Indexes are also used
for Sorting results
If you include your ORDER BY columns after your search
columns within a compound index your query will be even faster, e.g.
In the context of our social networking site, imagine we
have a table of ratings made by
users. It has the following compound index:
CREATE INDEX srcRegRatingDate ON rating (src_user, rating_value,
updated);
For the query:
SELECT * FROM rating AS rating0_ WHERE rating0_.src_user=8019
AND rating0_. rating_value=100 ORDER BY rating0_.updated DESC LIMIT 15
MySql can use the index order for the results rather than conducting
a separate sorting operation.
The damaging effect
of Range operators
Using a range
(LIKE or ‘>’ etc) operator on a column in a compound index means that any additional
criteria we have for subsequent columns cannot benefit from the index.
e.g. With reference to the above ‘rating’ example. The subtle difference of using a >= range
operator on the rating_value rather than just ‘=’ would mean MySql could not
use the ‘updated’ column of the index for the sort.
Covering Indexes
Covering indexes
are indexes that contain all the columns necessary to completely satisfy the
return requirements of the query solely using the index. In this case MySql can
provide results without reference to the data table itself. This provides a
huge speed boost.
If you name the columns to be returned by your select statement you can selectively
ensure these columns appear within your compound index.
The position of the returned columns within the compound
index is not important, the return columns merely have to be present.

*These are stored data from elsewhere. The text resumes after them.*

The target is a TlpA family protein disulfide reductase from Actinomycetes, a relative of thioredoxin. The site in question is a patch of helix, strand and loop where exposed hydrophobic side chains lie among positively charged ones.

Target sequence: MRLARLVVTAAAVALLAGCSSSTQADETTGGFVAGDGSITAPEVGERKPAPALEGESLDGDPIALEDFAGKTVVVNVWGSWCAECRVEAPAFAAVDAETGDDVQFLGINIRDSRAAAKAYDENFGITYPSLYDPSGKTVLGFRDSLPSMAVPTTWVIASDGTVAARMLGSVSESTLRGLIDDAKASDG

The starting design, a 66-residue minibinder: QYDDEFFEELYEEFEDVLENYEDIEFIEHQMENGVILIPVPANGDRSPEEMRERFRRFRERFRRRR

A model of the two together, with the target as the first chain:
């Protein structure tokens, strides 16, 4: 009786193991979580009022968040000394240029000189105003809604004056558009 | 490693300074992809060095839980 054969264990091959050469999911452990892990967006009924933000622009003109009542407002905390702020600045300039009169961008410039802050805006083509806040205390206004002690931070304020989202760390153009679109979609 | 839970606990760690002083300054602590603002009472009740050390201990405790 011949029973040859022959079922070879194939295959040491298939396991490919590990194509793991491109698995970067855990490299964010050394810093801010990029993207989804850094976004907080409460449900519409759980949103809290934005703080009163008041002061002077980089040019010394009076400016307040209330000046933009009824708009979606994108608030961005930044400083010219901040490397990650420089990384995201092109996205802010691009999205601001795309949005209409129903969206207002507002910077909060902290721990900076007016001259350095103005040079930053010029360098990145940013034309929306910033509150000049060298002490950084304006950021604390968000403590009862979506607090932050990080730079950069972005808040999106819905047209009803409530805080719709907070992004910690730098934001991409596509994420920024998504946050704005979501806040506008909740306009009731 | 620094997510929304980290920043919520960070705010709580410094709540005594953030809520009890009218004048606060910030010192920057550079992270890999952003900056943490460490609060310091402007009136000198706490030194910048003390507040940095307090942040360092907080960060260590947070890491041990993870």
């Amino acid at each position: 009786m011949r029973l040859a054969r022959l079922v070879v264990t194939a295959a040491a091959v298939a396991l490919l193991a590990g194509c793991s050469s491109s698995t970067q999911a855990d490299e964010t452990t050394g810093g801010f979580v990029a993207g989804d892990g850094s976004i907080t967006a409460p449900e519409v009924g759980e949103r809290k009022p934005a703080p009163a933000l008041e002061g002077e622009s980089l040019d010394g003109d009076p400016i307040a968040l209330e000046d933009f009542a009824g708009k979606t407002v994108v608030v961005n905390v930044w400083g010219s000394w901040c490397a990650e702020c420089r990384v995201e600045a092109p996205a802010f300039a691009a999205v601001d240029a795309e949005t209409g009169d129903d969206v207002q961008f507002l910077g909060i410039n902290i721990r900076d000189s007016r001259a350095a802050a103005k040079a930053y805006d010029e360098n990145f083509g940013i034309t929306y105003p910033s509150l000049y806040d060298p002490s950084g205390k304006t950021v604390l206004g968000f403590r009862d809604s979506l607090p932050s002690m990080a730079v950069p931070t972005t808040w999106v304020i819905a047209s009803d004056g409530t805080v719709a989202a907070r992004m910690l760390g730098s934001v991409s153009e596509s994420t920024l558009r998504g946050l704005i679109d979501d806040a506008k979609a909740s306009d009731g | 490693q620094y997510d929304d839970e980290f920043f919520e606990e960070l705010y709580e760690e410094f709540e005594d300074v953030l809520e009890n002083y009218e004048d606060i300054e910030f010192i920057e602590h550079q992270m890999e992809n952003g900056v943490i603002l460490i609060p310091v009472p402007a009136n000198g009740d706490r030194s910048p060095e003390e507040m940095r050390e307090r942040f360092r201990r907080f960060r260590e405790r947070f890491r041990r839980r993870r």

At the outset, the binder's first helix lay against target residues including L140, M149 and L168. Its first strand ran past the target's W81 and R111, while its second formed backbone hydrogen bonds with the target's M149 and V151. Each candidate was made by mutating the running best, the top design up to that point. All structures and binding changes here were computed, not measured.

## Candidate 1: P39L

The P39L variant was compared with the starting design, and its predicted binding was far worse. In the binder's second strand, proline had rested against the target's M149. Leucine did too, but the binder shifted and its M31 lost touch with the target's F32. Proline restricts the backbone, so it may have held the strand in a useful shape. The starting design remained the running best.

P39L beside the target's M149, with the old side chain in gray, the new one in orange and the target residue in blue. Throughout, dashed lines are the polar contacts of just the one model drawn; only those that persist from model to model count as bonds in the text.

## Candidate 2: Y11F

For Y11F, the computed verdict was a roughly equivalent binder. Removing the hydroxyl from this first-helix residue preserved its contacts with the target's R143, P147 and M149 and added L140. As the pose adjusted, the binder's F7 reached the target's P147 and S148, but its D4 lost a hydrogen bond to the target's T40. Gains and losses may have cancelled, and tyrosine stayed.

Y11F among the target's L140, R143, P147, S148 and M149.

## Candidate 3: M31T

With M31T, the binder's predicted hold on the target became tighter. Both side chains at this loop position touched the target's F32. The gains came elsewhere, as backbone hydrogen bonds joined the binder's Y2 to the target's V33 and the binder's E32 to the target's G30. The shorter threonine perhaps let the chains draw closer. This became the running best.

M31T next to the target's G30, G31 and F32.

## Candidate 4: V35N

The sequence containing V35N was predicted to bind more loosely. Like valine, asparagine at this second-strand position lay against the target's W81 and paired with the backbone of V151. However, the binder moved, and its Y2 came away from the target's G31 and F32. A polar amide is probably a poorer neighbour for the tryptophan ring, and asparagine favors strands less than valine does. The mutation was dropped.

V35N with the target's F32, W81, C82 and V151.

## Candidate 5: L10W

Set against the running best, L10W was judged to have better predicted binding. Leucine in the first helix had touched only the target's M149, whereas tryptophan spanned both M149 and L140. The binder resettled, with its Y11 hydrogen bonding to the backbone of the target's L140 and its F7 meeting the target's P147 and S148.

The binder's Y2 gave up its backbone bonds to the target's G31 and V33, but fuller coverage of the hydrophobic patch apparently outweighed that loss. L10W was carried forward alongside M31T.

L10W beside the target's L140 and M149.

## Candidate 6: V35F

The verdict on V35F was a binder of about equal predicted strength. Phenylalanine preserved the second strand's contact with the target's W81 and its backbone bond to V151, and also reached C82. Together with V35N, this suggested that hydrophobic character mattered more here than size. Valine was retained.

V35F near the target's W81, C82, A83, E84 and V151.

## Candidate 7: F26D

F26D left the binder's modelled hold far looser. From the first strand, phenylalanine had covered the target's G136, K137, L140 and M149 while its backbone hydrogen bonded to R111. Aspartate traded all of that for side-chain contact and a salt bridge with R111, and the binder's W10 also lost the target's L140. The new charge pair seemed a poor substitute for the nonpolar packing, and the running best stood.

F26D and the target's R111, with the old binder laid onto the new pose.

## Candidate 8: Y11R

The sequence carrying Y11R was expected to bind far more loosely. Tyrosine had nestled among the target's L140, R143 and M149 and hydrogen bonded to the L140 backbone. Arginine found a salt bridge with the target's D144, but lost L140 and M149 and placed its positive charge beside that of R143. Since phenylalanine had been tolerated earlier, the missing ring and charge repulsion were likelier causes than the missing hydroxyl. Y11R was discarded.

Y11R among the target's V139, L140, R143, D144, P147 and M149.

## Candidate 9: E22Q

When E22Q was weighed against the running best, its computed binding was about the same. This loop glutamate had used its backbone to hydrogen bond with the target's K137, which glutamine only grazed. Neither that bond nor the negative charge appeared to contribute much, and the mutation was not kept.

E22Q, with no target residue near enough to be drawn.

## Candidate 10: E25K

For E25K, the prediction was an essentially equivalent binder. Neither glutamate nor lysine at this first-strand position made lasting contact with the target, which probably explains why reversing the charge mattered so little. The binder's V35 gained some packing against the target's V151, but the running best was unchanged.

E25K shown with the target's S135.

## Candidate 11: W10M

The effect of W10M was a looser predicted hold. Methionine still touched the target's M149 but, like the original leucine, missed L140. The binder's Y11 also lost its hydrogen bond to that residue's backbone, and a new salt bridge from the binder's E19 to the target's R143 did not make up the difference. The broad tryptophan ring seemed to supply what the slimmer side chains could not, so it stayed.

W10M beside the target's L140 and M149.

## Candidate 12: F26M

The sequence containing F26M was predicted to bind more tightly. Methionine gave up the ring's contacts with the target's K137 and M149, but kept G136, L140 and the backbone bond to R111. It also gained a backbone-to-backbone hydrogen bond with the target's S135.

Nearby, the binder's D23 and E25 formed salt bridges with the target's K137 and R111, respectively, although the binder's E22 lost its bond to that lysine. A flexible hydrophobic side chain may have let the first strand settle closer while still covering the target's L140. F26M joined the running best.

If you are using an ORM such as hibernate and returning
complex objects into your application your chances of using a covering index
are more limited. This is because hibernate fetches all columns in every Select
statement in order to fully populate the return object. If speed is crucial you
may choose to take this responsibility away from hibernate and write your own
database fetch routines to maximise the opportunity of covering indexes.
Conclusion
As you can see, designing the most efficient indexes for an
application requires great insight to the queries actually being executed by
the database. You need to carefully design your indexes around your most
important queries, there is no effective catch-all situation.
The performance gains to be made by implementing effective
indexing can be enormous. A little engineering effort here is often much more
cost-effective than simply scaling-up or scaling-out database hardware.